Dataset extract:

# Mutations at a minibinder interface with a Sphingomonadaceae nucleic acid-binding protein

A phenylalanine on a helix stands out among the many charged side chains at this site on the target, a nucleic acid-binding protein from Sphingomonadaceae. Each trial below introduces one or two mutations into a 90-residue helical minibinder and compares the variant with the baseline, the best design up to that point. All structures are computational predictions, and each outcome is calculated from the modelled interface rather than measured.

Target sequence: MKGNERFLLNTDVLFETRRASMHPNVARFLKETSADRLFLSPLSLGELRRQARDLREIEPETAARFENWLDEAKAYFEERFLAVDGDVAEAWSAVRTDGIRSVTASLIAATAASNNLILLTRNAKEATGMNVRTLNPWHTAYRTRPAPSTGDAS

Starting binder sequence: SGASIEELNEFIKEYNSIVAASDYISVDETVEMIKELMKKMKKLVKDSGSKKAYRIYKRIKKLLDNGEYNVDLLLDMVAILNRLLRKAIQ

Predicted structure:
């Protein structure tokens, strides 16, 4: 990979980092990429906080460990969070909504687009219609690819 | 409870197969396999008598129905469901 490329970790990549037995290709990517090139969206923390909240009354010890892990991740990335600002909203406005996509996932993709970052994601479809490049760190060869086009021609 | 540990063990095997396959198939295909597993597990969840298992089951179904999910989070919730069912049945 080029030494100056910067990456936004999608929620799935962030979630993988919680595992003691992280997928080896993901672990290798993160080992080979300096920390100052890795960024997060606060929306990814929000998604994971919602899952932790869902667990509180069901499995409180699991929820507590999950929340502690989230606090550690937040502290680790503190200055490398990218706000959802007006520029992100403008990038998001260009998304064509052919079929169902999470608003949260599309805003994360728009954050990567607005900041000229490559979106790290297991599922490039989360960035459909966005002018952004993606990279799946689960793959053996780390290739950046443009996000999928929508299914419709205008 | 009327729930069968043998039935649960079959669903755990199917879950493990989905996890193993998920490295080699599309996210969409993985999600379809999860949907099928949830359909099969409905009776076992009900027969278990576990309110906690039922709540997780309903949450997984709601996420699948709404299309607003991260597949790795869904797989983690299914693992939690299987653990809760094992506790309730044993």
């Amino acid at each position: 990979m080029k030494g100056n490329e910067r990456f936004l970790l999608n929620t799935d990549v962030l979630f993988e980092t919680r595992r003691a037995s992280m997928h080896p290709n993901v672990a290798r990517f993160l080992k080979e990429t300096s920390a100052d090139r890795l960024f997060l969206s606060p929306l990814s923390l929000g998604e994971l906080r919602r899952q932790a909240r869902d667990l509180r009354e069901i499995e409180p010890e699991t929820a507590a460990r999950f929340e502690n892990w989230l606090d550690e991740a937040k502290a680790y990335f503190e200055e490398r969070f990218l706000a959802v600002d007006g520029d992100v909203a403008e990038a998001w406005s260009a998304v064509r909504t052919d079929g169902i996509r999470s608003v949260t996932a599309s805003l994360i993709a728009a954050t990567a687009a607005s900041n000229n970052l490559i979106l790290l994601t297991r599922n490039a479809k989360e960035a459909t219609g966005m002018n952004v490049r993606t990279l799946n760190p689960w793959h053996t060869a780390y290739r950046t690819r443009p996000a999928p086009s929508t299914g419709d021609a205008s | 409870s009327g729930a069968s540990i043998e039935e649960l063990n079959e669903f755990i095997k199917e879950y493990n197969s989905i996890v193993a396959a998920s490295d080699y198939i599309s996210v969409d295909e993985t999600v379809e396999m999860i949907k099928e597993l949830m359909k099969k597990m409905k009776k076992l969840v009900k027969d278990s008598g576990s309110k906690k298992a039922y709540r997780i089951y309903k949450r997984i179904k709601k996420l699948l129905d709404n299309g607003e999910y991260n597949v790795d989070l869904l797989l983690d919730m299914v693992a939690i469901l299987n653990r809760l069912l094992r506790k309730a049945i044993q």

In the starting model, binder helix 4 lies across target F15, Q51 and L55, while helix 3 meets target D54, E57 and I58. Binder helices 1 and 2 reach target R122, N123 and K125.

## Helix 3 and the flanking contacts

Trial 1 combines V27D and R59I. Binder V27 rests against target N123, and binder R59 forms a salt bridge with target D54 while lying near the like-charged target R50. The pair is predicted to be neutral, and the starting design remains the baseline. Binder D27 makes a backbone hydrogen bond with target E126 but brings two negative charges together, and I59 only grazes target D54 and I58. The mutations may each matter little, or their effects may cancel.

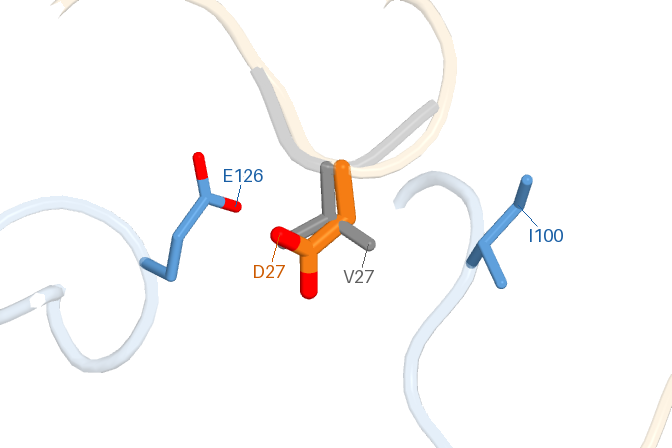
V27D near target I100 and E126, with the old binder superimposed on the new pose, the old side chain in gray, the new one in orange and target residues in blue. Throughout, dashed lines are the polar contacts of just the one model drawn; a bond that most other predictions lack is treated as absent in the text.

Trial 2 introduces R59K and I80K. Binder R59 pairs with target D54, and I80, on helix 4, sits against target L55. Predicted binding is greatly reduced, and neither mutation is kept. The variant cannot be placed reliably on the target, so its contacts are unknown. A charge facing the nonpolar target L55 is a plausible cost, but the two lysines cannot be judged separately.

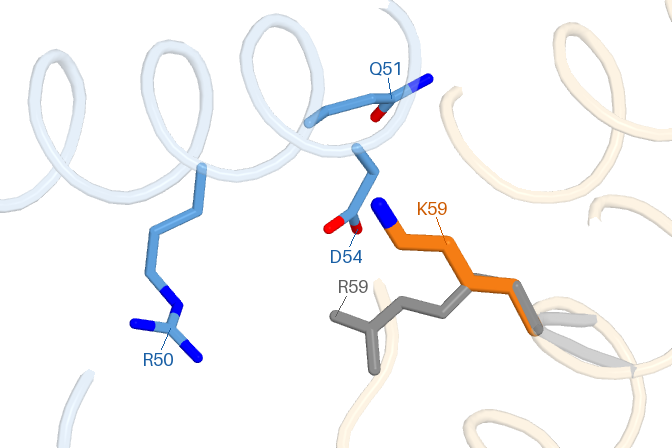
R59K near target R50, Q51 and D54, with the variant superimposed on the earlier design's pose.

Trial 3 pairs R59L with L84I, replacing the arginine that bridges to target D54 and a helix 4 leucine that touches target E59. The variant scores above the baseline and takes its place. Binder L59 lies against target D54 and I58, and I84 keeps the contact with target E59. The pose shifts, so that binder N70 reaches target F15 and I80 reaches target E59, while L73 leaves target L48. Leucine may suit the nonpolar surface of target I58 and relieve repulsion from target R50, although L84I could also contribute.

---

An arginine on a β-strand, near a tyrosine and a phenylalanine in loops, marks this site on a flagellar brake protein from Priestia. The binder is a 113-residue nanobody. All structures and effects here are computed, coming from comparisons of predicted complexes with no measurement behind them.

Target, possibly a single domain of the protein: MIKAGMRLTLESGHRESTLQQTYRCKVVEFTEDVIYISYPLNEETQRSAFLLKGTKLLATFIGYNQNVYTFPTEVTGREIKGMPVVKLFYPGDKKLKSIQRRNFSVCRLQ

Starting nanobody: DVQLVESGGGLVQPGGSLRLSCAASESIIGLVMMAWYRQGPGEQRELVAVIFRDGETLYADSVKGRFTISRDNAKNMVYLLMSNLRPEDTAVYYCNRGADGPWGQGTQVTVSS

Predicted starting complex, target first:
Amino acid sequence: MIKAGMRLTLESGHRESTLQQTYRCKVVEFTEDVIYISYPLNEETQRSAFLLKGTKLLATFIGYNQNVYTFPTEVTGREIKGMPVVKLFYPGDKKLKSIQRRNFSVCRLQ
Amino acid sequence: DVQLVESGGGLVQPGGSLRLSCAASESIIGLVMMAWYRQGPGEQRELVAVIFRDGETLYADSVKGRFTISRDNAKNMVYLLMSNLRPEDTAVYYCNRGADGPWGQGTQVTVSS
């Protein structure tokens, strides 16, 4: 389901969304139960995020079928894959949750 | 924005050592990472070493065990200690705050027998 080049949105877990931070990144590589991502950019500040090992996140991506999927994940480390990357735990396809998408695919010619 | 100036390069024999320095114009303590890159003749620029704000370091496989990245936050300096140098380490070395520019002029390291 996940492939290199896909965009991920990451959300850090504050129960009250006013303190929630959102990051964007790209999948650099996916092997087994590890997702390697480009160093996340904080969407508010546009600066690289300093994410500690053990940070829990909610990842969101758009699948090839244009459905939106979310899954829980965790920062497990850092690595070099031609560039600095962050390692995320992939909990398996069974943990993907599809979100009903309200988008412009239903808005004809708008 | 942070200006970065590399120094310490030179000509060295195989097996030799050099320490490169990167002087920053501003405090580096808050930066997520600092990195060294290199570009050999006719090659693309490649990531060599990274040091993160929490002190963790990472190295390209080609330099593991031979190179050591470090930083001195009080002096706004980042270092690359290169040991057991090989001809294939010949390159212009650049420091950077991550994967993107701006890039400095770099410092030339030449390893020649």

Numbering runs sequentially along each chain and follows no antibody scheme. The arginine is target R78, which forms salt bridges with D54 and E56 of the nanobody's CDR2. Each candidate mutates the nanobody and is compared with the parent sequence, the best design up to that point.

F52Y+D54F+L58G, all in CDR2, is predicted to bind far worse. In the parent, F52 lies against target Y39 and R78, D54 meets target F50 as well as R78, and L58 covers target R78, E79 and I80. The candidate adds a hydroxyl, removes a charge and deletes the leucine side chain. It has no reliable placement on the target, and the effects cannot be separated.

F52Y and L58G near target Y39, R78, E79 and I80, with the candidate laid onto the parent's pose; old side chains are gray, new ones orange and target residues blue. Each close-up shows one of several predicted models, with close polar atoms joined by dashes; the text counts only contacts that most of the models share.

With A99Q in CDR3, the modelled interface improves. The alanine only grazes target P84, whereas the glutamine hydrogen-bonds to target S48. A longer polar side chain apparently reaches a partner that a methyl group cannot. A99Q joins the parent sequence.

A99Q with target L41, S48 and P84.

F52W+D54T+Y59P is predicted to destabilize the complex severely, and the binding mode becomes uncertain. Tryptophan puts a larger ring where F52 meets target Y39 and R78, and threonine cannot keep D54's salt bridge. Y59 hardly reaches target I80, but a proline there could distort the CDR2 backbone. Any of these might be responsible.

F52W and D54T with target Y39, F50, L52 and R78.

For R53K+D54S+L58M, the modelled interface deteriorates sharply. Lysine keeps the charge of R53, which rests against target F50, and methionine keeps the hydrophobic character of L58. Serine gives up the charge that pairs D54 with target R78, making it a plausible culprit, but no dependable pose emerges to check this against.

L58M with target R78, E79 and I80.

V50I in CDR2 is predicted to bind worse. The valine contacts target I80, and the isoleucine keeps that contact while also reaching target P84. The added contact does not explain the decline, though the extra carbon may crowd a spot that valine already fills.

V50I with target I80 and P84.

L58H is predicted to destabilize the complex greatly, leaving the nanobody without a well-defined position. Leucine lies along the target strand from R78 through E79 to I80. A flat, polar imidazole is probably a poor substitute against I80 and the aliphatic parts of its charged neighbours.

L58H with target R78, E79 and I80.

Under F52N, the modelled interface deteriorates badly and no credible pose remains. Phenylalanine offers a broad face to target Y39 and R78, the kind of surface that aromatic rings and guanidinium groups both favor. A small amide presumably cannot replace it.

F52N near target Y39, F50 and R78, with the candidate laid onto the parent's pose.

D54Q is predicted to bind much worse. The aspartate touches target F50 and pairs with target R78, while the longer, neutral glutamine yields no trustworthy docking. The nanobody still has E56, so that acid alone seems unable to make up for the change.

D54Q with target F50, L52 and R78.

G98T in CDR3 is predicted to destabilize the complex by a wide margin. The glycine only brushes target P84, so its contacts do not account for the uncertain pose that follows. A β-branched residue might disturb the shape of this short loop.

Task item: Would you copy each line of the records that contains "best"?

Your response:
A phenylalanine on a helix stands out among the many charged side chains at this site on the target, a nucleic acid-binding protein from Sphingomonadaceae. Each trial below introduces one or two mutations into a 90-residue helical minibinder and compares the variant with the baseline, the best design up to that point. All structures are computational predictions, and each outcome is calculated from the modelled interface rather than measured.
Numbering runs sequentially along each chain and follows no antibody scheme. The arginine is target R78, which forms salt bridges with D54 and E56 of the nanobody's CDR2. Each candidate mutates the nanobody and is compared with the parent sequence, the best design up to that point.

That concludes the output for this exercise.